# Problem
Below are records; quote them exactly from the first line through the line that contains "The starting design is".

# Supplied data
--------
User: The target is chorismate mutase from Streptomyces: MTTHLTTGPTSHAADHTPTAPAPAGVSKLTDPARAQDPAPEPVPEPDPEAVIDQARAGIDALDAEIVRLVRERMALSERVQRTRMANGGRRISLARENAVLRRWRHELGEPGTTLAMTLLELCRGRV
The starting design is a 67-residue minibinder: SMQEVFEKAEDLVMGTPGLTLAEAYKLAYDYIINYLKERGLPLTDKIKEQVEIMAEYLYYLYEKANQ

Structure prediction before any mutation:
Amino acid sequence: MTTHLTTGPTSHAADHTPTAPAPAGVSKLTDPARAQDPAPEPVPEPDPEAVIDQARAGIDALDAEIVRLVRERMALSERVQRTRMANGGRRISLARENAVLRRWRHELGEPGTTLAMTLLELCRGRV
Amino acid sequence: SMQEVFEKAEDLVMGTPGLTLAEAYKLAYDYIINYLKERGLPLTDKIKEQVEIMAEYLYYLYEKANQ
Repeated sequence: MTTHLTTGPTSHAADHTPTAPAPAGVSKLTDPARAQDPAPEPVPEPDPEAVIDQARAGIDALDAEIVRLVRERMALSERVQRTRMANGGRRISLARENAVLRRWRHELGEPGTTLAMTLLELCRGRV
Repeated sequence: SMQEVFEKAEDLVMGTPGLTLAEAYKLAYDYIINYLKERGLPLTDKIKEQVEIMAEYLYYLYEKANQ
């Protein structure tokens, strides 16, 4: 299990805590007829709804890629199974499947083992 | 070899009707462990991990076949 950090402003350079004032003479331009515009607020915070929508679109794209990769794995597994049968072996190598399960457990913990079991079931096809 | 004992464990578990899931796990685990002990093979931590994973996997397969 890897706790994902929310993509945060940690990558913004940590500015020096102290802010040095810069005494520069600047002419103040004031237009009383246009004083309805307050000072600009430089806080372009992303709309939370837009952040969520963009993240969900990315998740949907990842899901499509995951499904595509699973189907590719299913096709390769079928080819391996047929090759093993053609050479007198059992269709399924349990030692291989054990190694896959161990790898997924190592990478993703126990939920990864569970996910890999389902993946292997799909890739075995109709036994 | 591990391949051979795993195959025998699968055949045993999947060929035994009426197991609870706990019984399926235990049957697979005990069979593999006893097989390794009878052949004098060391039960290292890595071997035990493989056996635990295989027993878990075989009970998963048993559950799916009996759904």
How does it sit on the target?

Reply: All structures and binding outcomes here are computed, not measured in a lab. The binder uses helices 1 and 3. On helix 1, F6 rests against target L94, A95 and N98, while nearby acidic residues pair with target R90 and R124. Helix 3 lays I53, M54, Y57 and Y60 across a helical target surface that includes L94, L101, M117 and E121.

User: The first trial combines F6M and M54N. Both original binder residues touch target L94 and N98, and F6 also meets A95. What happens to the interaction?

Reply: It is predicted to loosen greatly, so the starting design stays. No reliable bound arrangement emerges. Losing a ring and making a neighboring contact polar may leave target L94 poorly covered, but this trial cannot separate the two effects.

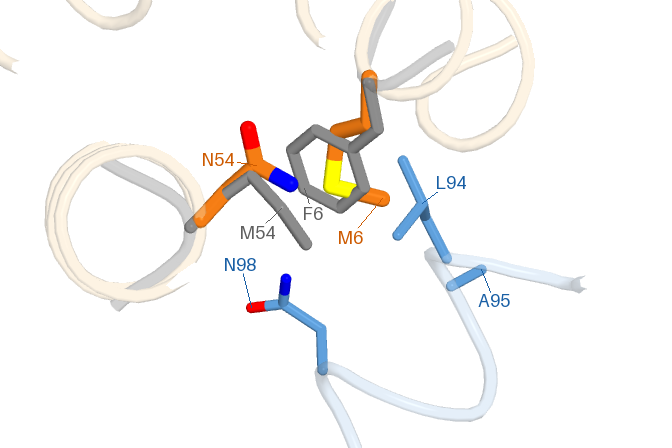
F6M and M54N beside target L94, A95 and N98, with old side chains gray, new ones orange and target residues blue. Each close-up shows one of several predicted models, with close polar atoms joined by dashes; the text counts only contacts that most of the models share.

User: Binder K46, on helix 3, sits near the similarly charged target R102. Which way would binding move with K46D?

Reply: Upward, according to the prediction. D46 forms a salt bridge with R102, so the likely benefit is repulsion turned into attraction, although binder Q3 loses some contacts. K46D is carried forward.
--------
# Result of this task
User: The target is chorismate mutase from Streptomyces: MTTHLTTGPTSHAADHTPTAPAPAGVSKLTDPARAQDPAPEPVPEPDPEAVIDQARAGIDALDAEIVRLVRERMALSERVQRTRMANGGRRISLARENAVLRRWRHELGEPGTTLAMTLLELCRGRV
The starting design is a 67-residue minibinder: SMQEVFEKAEDLVMGTPGLTLAEAYKLAYDYIINYLKERGLPLTDKIKEQVEIMAEYLYYLYEKANQ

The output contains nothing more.